The Israel Democracy Institute is due to release a report accusing the Israeli police of “bias in analyzing evidence” in relation to three Israeli-Arabs shot dead by police during the October 2000 riots (the beginning of the second Palestinian intifada, or uprising) in northern Israel. Thirteen Palestinians were shot dead and hundreds were injured.
The study investigates the circumstances which prompted then Israeli attorney general Menachem Mazuz to follow the state prosecutor’s recommendation to close the inquiries into the deaths of three men on the basis of lack of evidence.
Professor Mordechai Kremnitzer and former Haifa district attorney Lina Saba, who conducted the study, examined files containing dozens of pieces of accumulated evidence.
The Israeli daily Haaretz reported that according to the investigators, “the study shows that closing these three cases was unjustified and the Department for Investigating Policemen, and the prosecution, did not complete the investigation. The examination also showed the prosecution took a biased approach in analyzing the evidence.”
Several months ago Israeli policeman Shahar Mizrahi, who shot dead an unarmed Palestinian motorist who he claimed was a car thief, was sentenced to an original 15 months imprisonment. This was later doubled to 30 months on appeal when an Israeli court found the killing unnecessary as the officer’s life was not in danger as he had claimed.
Yitzhak Aharonovitch, Israel’s internal security minister, and Dudi Cohen, the police commissioner said they would immediately seek a presidential pardon for Mizrahi. “I won’t merely support a pardon bid, I’ll lead it,” added Aharonovitch.

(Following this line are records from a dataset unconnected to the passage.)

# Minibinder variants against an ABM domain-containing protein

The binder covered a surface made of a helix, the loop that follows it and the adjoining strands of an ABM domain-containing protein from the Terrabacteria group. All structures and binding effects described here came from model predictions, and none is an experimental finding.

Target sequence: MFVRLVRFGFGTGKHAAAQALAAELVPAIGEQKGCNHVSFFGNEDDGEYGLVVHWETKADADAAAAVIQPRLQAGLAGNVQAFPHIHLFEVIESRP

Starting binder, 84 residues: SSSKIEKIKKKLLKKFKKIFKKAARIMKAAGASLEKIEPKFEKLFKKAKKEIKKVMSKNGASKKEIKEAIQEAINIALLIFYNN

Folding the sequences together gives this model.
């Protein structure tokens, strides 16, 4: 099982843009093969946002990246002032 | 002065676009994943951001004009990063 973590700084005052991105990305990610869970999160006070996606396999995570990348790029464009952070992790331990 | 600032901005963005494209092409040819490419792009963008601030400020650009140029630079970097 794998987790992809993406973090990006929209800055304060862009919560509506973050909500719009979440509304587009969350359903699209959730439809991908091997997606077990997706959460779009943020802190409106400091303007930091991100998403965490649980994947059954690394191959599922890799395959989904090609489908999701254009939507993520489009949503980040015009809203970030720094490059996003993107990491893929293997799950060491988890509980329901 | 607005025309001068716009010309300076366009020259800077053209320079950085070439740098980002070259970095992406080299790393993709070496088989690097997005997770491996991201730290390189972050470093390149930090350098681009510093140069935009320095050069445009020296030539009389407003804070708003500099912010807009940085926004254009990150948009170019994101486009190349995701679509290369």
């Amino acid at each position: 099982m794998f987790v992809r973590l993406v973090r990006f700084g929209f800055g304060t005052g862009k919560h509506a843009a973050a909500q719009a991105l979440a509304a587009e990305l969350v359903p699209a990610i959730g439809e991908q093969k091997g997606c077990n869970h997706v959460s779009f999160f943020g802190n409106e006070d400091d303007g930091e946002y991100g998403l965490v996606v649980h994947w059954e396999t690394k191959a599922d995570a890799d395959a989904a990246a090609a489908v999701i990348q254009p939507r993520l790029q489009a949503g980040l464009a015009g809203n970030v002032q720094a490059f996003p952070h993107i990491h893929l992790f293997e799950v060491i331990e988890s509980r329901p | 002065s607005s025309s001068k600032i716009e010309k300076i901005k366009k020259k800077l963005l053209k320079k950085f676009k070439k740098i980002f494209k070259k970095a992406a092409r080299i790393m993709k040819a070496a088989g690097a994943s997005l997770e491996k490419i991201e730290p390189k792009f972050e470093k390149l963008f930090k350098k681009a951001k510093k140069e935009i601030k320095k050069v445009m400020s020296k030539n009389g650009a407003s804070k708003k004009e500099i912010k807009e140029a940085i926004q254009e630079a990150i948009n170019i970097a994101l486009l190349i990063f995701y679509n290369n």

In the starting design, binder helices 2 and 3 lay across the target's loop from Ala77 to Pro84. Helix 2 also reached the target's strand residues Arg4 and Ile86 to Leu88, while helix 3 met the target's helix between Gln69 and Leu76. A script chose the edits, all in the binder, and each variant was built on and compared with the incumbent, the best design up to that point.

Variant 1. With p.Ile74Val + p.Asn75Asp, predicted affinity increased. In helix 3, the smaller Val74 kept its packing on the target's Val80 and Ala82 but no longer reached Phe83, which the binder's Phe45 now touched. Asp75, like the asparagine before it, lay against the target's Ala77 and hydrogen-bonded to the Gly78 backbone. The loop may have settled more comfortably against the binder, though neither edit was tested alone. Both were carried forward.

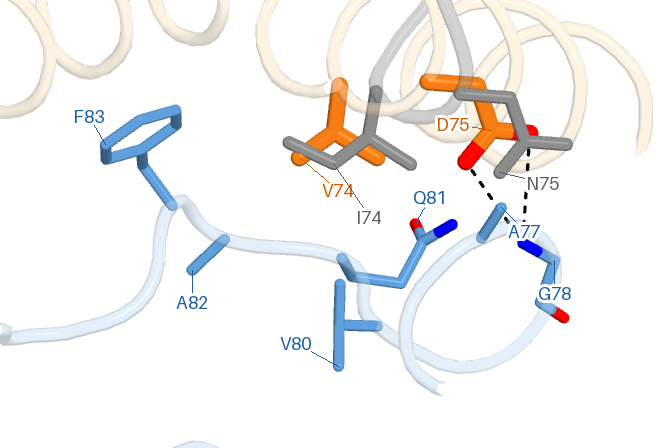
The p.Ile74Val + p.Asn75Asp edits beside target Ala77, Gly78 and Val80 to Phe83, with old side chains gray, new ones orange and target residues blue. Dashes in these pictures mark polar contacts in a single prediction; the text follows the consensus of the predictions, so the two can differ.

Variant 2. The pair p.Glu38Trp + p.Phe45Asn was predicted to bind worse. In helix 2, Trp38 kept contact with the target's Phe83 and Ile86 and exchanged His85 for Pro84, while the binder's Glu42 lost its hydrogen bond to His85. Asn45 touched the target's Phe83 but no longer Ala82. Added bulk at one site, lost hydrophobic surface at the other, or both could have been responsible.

Israeli police gave Mizrahi more than $42,500 for legal expenses in the initial criminal case, and a further $50,000 for his appeal to the high court.
Israeli rights group Yesh Din reported earlier in the year that only “six percent of investigations yielded indictments against Israeli soldiers who harmed Palestinians.”
Another Israeli human rights organization B’Tselem released a report last month “Void of Responsibility: Israel Military Policy not to investigate Killings of Palestinians by Soldiers.”
In the report B’Tselem stated that “at the beginning of the second intifada, the Judge Advocate General’s Office announced that it was defining the situation in the Occupied [Palestinian] Territories as an ‘armed conflict,’ and that investigations would be opened only in exceptional cases, in which there was a suspicion that a criminal offense had been committed.”
“This policy, which led to a significant drop in Military Police investigations of homicide cases, ignored the varying character of the army’s actions in the Occupied [Palestinian] Territories, and treated every act carried out by soldiers as a combat action, even in cases when these acts bear the clear hallmarks of a policing action.” Meanwhile, another Palestinian mosque near Bethlehem was torched and vandalized on Sunday night by Israeli settlers. A number of copies of the Quran were reported destroyed. Clashes then broke out between Palestinians and the settlers. Israeli soldiers subsequently arrived and forced the settlers to retreat, but none were arrested.
Several West Bank mosques have been subjected to settler vandalism and arson attacks since last year. Others have had anti-Arab and anti-Muslim graffiti scrawled on their walls. The Israeli authorities have not charged anyone.